Utilizing peroxymonosulfate (PMS)-based advanced oxidation processes to remove emerging contaminants in water has received widespread attention. In this study, g-C3N4-IMA-FePcCl16 that was fabricated by axial coordination was applied to activate PMS for carbamazepine (CBZ) degradation. The introduction of imidazole-based ligand (IMA) and iron hexadecachlorophthalocyanine (FePcCl16) facilitates the photogenerated electron-hole pairs separation of g-C3N4 and broadens the visible-light response range. The coordination structure was characterized by X-ray diffraction and X-ray photoelectron spectroscopy.

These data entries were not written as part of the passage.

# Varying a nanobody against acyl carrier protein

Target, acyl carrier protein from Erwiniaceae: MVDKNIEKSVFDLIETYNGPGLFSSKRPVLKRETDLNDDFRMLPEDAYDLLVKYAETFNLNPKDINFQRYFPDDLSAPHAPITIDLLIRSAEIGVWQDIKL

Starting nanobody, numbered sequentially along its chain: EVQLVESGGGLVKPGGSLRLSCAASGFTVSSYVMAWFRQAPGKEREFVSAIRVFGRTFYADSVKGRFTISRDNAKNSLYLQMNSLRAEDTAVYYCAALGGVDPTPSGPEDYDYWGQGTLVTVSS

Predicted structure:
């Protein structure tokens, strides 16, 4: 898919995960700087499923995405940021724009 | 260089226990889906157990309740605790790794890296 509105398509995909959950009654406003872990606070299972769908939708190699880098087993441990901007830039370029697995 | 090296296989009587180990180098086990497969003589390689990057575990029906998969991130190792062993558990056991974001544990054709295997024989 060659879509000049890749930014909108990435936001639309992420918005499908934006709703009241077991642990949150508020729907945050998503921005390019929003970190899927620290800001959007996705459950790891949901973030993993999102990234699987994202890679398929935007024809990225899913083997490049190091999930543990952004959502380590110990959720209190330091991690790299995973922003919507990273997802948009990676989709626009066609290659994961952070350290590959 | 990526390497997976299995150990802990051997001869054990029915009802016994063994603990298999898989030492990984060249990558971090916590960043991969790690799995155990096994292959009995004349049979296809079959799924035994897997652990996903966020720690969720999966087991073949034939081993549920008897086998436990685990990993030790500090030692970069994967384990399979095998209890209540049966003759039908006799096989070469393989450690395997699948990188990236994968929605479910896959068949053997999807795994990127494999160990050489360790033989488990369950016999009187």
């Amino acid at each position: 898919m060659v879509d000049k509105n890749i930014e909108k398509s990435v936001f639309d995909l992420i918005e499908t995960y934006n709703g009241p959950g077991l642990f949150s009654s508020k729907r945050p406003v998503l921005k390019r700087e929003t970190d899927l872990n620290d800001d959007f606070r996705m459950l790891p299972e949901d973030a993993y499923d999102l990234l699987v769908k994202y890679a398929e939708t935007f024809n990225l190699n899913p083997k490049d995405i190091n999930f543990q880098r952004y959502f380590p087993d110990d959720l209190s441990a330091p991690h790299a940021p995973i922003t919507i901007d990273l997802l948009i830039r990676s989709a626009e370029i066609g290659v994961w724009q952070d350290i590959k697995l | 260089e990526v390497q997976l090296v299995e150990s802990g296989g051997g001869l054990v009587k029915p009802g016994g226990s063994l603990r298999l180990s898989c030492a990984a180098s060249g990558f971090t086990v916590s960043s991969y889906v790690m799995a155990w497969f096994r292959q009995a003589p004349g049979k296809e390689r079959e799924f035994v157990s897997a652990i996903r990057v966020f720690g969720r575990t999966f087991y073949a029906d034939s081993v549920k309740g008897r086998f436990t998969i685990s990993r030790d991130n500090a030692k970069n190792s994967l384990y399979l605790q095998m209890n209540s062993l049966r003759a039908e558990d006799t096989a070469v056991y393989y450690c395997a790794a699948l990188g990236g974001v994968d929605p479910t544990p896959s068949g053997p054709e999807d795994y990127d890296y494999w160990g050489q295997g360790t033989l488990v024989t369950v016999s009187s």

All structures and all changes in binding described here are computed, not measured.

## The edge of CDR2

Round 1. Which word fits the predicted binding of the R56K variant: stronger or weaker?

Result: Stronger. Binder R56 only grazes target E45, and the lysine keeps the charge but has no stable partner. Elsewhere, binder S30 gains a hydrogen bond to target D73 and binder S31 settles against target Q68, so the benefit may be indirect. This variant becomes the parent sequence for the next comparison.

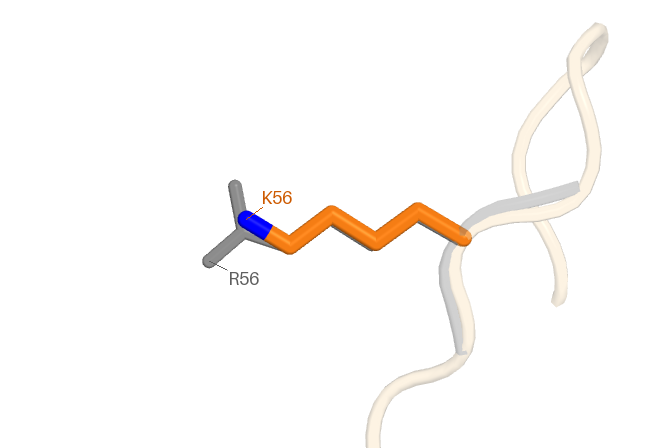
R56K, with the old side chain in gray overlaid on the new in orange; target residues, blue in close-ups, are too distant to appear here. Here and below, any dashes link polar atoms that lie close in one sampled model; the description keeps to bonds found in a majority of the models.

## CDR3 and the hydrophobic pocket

Photocatalytic experiments demonstrated that g-C3N4-IMA-FePcCl16 can highly effective eliminate CBZ with a removal of ∼95% within 25 min in the presence of PMS. The effects of various experimental parameters on the CBZ degradation were investigated, such as the loading amount of FePcCl16, pH, PMS dosage and anions. It is noteworthy that Cl− has a positive effect on the degradation of CBZ. Another interesting finding is that the degradation of CBZ is attributed to the synergistic effect of multiple active species, which is confirmed by gas chromatography-mass spectrometry, electron paramagnetic resonance and radical quenching tests. Superoxide radicals (O2−) and singlet oxygen (1O2) are the dominated active species. This work offers a novel idea for the rational design of high-efficiency photocatalysts for wastewater remediation.